The performance of state-of-the-art machine learning models often deteriorates when testing on demographics that are under-represented in the training dataset. This problem has predominately been studied in a supervised learning setting where the data distribution is static. However, real-world applications often involve distribution shifts caused by the deployed models. For instance, the performance disparity against monitory users can lead to a high customer churn rate, thus the available data provided by active users are skewed due to the lack of minority users. This feedback effect further exacerbates the disparity among different demographic groups in future steps. To address this issue, we propose asymptotically fair participation as a condition to maintain long-term model performance over all demographic groups. In this work, we aim to address the problem of achieving asymptotically fair participation via optimal control formulation. Moreover, we design a surrogate retention system based on existing literature on evolutionary population dynamics to approximate the dynamics of distribution shifts on active user counts, from which the objective of achieving asymptotically fair participation is formulated as an optimal control problem, and the control variables are considered as the model parameters.
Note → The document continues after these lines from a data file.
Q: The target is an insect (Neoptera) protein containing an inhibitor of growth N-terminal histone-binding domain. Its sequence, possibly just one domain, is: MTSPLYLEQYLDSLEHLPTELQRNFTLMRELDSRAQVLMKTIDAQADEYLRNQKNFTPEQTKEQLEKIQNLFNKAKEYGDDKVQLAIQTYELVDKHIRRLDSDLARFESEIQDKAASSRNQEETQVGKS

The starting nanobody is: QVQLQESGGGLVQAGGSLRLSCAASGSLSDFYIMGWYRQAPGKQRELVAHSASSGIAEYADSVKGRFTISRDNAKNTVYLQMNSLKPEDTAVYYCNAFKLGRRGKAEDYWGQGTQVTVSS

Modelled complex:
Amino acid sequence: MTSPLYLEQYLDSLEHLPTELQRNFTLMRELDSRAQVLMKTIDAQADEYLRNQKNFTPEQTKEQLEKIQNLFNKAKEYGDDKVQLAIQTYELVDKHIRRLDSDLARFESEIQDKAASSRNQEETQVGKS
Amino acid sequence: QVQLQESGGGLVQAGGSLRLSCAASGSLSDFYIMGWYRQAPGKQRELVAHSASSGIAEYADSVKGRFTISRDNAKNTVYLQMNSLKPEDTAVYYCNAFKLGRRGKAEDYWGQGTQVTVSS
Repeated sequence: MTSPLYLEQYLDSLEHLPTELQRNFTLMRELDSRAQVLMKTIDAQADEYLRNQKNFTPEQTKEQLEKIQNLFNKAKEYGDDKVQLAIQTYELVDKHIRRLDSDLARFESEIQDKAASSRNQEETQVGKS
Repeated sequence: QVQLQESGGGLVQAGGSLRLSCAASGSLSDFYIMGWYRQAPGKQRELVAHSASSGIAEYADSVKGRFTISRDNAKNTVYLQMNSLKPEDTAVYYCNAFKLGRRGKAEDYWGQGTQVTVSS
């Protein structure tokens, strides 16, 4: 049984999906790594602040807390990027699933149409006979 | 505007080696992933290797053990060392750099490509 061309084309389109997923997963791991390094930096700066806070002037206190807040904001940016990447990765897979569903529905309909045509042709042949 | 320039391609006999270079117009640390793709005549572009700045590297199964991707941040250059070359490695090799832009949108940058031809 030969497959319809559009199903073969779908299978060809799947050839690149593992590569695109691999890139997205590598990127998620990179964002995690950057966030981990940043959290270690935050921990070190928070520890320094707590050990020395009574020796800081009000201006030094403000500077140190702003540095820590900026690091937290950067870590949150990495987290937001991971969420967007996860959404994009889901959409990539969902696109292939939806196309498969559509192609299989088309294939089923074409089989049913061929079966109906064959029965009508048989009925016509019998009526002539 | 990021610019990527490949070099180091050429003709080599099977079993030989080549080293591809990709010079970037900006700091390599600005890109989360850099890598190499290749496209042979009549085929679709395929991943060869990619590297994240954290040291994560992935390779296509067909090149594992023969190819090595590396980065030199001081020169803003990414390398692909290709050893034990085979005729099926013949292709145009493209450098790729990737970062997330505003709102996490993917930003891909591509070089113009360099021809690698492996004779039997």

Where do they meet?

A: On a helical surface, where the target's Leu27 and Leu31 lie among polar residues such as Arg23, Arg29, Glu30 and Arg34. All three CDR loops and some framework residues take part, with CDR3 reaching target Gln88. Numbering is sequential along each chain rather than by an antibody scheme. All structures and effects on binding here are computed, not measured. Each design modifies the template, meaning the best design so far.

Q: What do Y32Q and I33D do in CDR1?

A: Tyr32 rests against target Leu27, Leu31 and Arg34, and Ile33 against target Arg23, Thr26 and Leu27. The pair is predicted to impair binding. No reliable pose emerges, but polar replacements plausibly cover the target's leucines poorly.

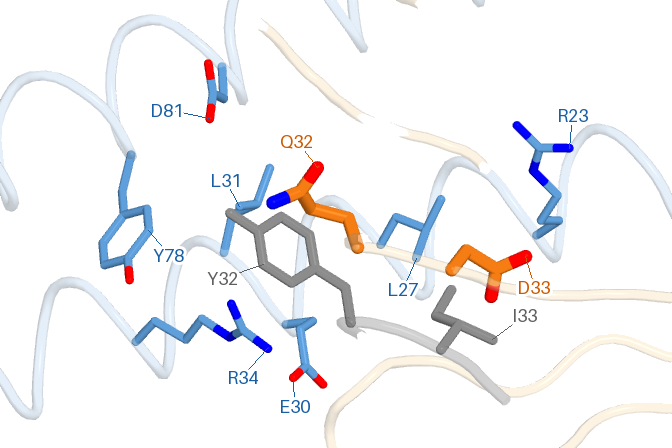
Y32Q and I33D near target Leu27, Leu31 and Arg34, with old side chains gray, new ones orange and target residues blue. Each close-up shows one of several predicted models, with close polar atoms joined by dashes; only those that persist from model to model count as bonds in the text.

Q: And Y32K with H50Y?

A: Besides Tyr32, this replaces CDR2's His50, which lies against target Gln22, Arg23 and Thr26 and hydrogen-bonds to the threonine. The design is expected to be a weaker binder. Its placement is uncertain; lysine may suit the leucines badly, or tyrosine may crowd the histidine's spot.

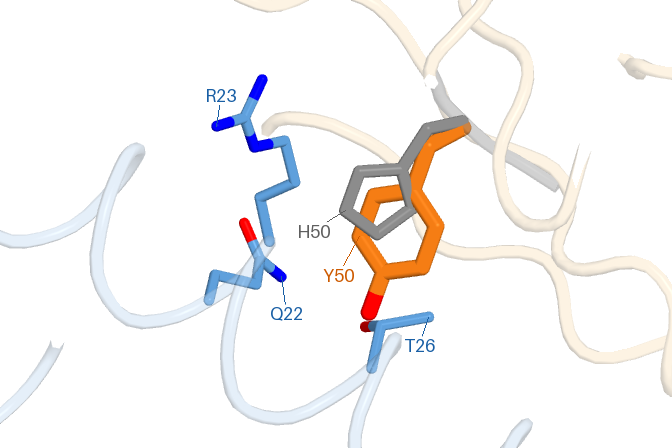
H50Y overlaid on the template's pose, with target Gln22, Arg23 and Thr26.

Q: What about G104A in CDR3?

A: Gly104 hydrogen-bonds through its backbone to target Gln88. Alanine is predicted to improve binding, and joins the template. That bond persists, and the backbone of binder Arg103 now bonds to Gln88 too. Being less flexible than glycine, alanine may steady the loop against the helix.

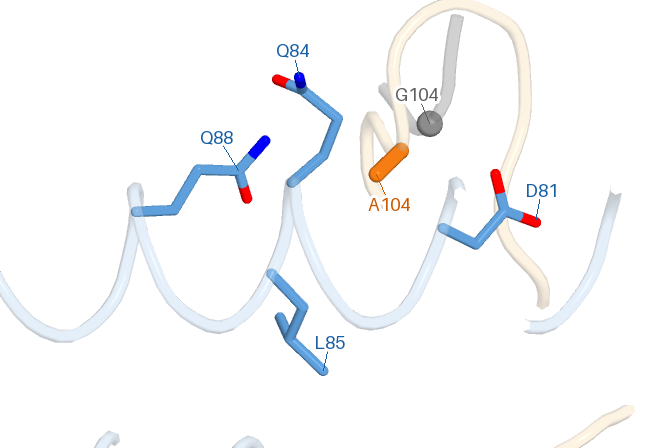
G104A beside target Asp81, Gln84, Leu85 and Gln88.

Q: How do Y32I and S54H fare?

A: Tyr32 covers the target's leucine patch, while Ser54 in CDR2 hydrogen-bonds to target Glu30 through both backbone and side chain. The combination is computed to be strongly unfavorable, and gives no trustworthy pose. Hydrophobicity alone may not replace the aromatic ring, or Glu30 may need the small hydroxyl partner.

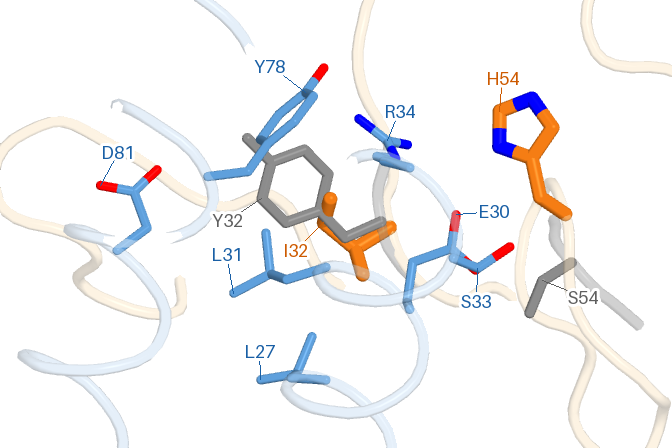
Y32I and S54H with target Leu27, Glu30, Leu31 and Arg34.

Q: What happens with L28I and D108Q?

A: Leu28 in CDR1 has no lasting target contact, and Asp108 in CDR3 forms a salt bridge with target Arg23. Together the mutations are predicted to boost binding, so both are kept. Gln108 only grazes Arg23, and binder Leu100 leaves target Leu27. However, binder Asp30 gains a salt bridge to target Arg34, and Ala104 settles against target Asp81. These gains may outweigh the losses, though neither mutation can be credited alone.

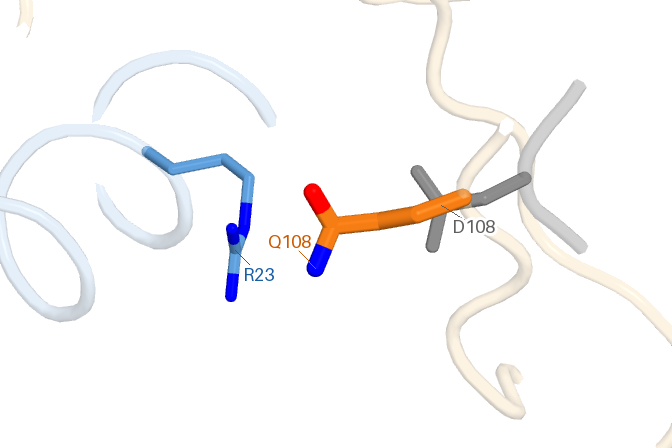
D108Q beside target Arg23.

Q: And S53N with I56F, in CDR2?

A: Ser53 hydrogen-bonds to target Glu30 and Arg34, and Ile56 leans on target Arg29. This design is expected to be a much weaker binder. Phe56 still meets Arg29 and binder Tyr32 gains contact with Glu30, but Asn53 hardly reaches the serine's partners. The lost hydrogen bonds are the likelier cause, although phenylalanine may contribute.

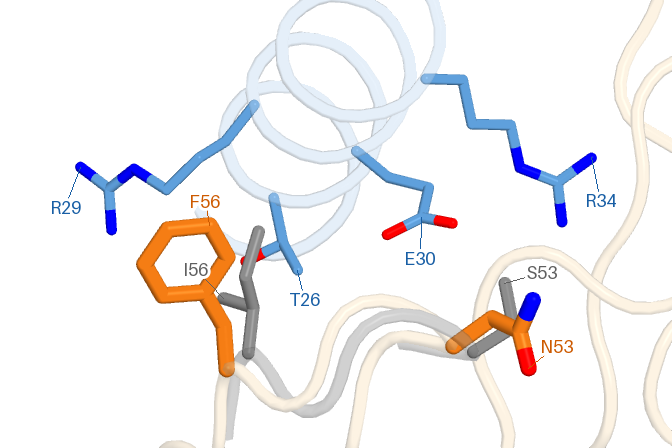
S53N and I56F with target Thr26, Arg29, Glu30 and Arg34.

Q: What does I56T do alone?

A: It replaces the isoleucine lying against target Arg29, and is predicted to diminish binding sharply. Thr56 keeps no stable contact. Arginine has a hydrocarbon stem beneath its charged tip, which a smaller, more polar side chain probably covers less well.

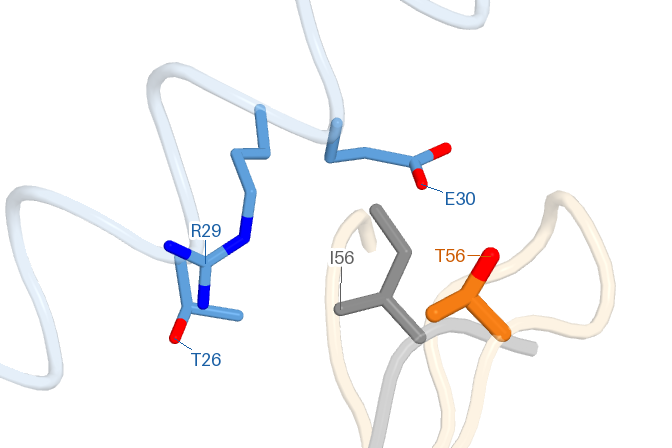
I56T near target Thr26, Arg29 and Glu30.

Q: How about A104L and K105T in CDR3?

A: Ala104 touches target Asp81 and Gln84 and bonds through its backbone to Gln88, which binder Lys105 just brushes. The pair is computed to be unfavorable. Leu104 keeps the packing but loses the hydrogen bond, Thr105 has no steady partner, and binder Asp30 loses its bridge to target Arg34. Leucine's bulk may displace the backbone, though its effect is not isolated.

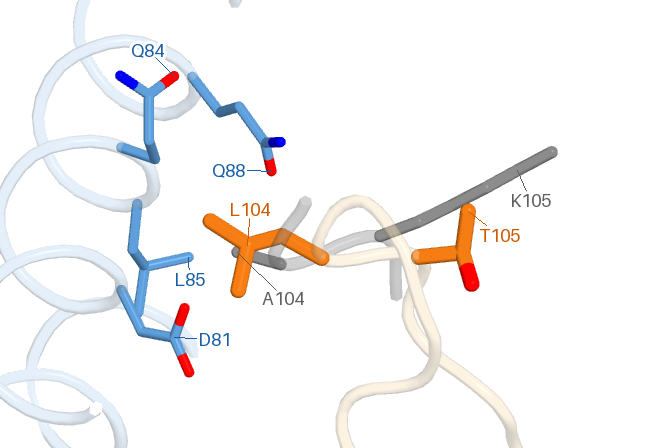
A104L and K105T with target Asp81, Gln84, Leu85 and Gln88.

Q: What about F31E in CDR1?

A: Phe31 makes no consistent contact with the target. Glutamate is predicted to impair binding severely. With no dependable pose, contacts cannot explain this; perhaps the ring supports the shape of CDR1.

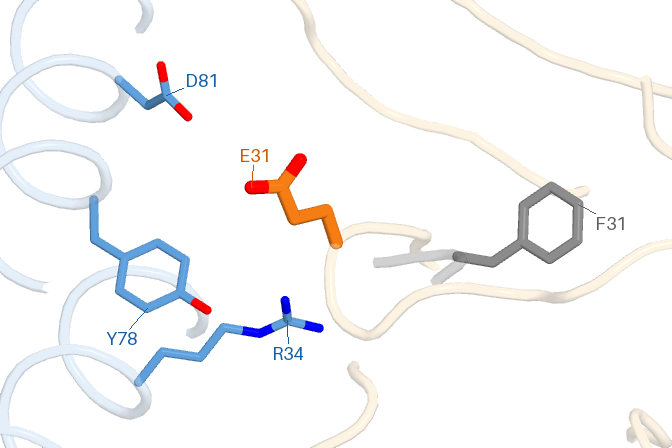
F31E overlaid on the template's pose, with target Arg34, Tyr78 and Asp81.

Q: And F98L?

We apply an efficient implementation of Pontryagin's maximum principle to estimate the optimal control solution. To evaluate the effectiveness of the proposed method, we design a generic simulation environment that simulates the population dynamics of the feedback effect between user retention and model performance. When we deploy the resulting models to the simulation environment, the optimal control solution accounts for long-term planning and leads to superior performance compared with existing baseline methods.